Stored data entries
........

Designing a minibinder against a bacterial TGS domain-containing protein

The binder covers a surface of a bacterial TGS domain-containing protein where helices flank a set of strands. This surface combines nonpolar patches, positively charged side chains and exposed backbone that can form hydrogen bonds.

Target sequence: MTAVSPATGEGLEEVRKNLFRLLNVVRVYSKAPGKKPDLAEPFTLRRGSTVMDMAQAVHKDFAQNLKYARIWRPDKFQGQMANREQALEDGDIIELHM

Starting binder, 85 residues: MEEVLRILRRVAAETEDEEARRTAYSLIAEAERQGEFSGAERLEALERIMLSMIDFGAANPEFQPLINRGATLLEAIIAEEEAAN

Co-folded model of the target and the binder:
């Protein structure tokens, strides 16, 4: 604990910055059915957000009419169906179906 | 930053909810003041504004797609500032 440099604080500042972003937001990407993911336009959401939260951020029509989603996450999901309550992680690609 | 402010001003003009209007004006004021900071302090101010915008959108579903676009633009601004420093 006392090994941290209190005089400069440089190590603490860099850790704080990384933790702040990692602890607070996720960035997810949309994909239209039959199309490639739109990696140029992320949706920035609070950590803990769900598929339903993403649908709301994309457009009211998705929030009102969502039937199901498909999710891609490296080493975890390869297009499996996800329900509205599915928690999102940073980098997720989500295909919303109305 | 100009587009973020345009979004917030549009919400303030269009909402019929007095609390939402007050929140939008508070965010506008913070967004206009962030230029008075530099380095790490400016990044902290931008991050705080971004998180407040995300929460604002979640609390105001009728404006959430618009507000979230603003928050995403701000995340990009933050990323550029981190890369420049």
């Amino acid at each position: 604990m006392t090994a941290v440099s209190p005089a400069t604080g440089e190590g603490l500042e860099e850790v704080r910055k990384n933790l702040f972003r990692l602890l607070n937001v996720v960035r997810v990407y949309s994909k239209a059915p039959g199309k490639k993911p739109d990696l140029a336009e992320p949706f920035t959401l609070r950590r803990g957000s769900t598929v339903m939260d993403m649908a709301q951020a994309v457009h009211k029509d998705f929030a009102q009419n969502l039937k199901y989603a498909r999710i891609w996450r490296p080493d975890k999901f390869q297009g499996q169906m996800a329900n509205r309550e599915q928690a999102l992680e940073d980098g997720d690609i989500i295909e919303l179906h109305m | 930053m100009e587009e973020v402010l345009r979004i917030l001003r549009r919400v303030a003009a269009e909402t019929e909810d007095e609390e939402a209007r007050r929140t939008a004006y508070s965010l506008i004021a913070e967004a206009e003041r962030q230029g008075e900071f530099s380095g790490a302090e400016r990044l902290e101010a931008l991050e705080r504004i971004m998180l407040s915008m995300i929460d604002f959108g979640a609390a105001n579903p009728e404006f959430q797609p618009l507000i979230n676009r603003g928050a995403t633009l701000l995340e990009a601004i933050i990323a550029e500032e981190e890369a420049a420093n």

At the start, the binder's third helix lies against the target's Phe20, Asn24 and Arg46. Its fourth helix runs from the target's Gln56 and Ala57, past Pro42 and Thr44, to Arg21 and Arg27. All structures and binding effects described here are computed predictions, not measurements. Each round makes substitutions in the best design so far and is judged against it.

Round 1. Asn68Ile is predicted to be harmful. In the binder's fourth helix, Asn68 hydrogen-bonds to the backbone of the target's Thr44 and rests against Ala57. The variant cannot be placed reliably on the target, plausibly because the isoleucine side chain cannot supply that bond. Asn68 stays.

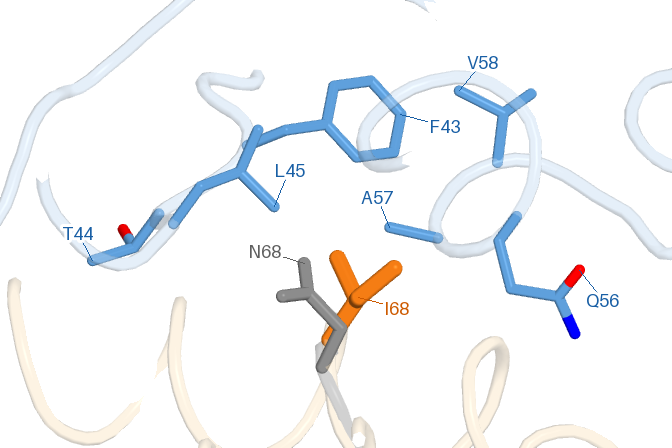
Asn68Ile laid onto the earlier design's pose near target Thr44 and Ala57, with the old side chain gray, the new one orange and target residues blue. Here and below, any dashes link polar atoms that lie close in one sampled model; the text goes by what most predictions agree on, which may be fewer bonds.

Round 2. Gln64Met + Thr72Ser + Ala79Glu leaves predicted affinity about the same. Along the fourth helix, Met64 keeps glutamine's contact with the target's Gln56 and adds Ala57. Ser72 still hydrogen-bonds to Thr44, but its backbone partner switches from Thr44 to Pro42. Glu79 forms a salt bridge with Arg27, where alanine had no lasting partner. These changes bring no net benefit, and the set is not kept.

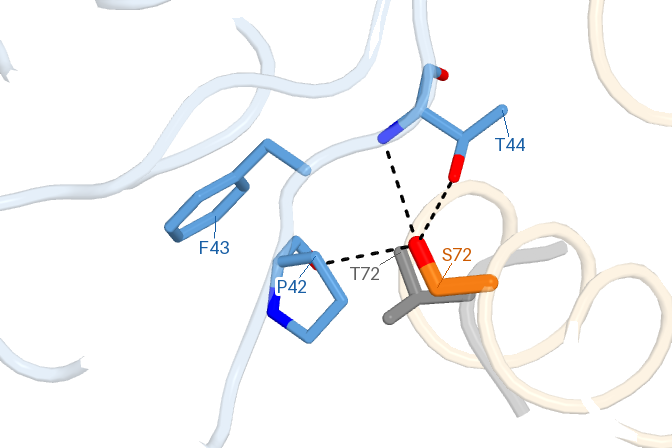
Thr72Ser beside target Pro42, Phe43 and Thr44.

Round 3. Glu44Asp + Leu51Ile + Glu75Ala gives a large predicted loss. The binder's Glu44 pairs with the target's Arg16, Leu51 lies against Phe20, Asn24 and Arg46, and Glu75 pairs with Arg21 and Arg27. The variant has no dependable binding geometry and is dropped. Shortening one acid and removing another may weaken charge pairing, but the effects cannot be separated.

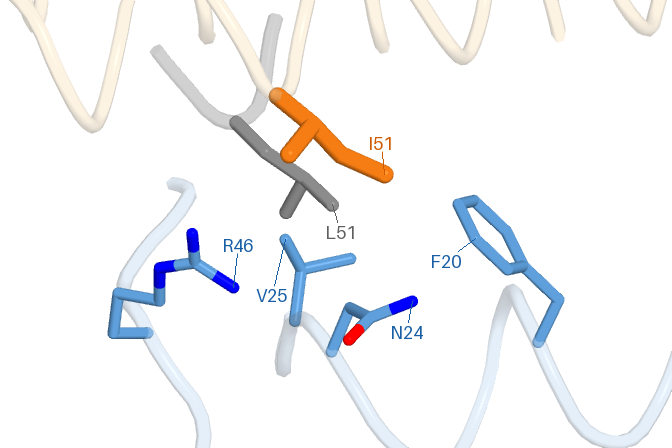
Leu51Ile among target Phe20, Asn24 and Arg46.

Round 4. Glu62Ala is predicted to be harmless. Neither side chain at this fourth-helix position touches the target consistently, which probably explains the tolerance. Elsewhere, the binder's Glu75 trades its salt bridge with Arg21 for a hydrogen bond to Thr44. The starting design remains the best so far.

........

• What you will do: Please output exactly the lines from the one containing "Leu51Ile among target Phe20, Asn24 and Arg46." through the end of the records, both included.

• Result of this task:
Leu51Ile among target Phe20, Asn24 and Arg46.

Round 4. Glu62Ala is predicted to be harmless. Neither side chain at this fourth-helix position touches the target consistently, which probably explains the tolerance. Elsewhere, the binder's Glu75 trades its salt bridge with Arg21 for a hydrogen bond to Thr44. The starting design remains the best so far.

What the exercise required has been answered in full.